BACKGROUNDA nonvolatile memory device may be a floating gate-based nonvolatile memory device. When a floating gate-based nonvolatile memory device is scaled to a size that may not exceed 60 nm, a cell-to-cell Vt distribution may become relatively large due to a cell-to-cell interference effect. This may cause an error due to a misread out that may be generated when reading out data. There may therefore be a need for a nonvolatile memory device with which the floating gate-based nonvolatile memory device may be replaced.
One device that has been identified may be a Silicon-Oxide-Nitride-Oxide-Silicon (SONOS) device. A SONOS device may operate as a nonvolatile memory device by trapping or de-trapping an electron or a hole into a trap site present within a nitride film. Such a SONOS device may not have the cell-to-cell interference effect. Hence, although a SONOS device may be scaled to a size not exceeding 60 nm, it may not cause a problem where a cell-to-cell threshold voltage (Vt) distribution becomes relatively large due to the cell-to-cell interference effect. Therefore, a next generation nonvolatile memory, which may be a NAND flash memory device, may become important. In a SONOS device, a program operation or an erase operation may be performed by tunneling an electron or a hole. This may be disadvantageous in that characteristics of a SONOS device may react sensitively according to a thickness of a tunnel oxide film. For example, if a thickness of a tunnel oxide film increases, retention characteristics may be improved, but an erase speed may be degraded. To the contrary, if a thickness of a tunnel oxide film decreases, an erase speed may be improved, but retention characteristics may be degraded. As described above, in a SONOS device-based nonvolatile memory device, an erase speed and retention characteristics may be in a trade-off relation with each other. Accordingly, a SONOS device structure which may simultaneously improve an erase speed and retention characteristics may be important.
Embodiments relate to a nonvolatile memory device and a method for manufacturing a nonvolatile memory device. Embodiments relate to a quantum trap nonvolatile memory device that may include a Silicon-Oxide-Nitride-Oxide-Nitride-Oxide-Silicon (SONONOS) or a Bandgap Engineered SONOS (BE-SONOS) structure, and a method for manufacturing the device.
According to embodiments, a nonvolatile memory device may improve erase speed by improving an erase Vt saturation phenomenon generated from a SONONOS device or a BE-SONOS device and may implement a multi-level bit by widening a Vt window, and a method for manufacturing the same.
According to embodiments, a nonvolatile memory device may include at least one of the following. A tunnel ONO film having a structure that an oxide film, a nitride film, and an oxide film may be stacked on and/or over a semiconductor substrate. A trap nitride film formed on and/or over the tunnel ONO film. A blocking oxide film formed on and/or over the trap nitride film and that may be formed of a high-dielectric film having a higher dielectric constant than a dielectric constant of a SiO2 film. A gate formed on and/or over the blocking oxide film.
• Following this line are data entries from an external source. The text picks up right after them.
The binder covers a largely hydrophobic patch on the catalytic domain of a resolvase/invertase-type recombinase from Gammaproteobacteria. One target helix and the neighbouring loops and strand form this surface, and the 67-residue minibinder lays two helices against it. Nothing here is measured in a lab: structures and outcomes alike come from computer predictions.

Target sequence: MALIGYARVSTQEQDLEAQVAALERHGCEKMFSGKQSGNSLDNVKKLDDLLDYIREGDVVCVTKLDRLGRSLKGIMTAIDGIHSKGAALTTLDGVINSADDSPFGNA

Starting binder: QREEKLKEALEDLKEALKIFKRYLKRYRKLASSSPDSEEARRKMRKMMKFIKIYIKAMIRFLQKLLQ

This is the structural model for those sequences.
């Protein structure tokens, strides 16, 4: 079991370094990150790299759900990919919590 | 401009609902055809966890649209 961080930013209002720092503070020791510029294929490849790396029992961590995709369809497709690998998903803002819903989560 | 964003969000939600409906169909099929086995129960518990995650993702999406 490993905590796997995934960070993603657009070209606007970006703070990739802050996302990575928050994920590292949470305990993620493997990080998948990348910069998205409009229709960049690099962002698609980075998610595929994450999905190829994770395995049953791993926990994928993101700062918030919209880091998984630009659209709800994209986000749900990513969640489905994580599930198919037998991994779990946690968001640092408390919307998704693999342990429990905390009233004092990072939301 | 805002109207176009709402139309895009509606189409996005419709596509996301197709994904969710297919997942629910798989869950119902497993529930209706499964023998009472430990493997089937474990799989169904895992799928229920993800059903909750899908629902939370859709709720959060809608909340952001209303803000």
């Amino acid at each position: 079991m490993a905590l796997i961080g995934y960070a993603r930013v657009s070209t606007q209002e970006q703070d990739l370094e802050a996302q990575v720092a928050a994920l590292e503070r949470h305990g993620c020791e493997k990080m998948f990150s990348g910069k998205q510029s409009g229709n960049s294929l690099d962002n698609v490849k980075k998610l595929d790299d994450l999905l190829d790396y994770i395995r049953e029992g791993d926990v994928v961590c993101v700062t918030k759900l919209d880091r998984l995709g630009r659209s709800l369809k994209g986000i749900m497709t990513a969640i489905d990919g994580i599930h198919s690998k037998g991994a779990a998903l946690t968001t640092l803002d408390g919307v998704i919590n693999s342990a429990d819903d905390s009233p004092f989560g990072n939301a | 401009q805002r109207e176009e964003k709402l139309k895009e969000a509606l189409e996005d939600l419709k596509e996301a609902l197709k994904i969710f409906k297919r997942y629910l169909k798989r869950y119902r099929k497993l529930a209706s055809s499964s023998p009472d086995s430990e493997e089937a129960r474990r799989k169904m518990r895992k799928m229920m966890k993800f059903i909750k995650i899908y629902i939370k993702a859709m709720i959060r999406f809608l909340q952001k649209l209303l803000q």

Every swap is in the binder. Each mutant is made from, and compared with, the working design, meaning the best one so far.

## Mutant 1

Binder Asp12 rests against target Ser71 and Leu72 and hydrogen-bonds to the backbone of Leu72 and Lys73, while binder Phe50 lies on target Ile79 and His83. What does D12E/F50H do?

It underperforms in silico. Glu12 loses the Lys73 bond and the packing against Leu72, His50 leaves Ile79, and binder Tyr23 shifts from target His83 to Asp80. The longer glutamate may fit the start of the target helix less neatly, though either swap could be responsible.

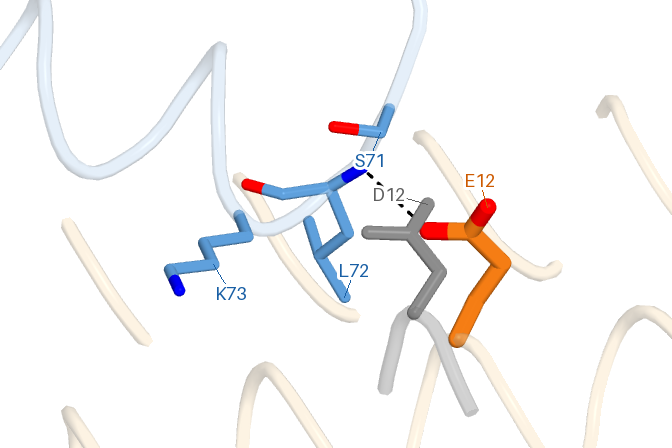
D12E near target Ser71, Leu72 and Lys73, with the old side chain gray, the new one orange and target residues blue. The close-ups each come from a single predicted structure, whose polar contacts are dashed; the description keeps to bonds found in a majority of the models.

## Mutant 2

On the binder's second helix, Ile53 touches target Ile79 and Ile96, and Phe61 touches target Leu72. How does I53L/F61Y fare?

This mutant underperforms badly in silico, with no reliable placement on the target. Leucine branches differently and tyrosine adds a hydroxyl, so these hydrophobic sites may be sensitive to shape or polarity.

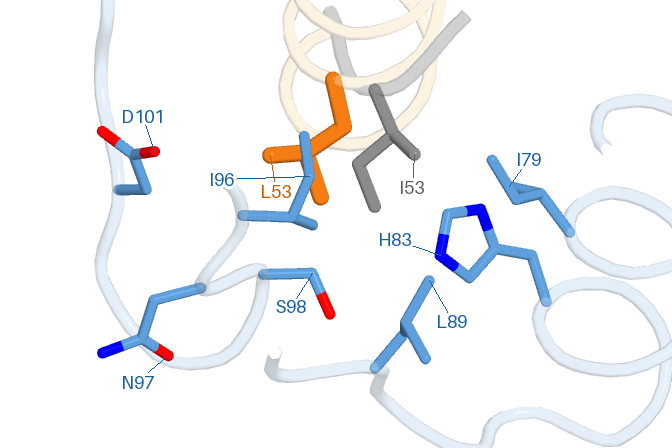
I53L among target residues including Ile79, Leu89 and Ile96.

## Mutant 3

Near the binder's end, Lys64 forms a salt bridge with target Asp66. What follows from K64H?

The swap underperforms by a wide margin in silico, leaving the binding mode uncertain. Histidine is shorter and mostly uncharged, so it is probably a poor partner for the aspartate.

According to embodiments, a nonvolatile memory device may include at least one of the following. A tunnel ONO film having a structure that an oxide film, a nitride film, and an oxide film may be stacked on and/or over a semiconductor substrate. A trap nitride film formed on and/or over the tunnel ONO film. A blocking oxide film formed on and/or over the trap nitride film. A metal gate formed on and/or over the blocking oxide film.
According to embodiments, a method for manufacturing a nonvolatile memory device may include at least one of the following. Forming a tunnel ONO film including an oxide film, a nitride film, and an oxide on and/or over a semiconductor substrate. Forming a trap nitride film on and/or over the tunnel ONO film. Forming a blocking oxide film of a high-dielectric film having a higher dielectric constant than a dielectric constant of a SiO2 film on and/or over the trap nitride film. Forming a gate on and/or over the blocking oxide film.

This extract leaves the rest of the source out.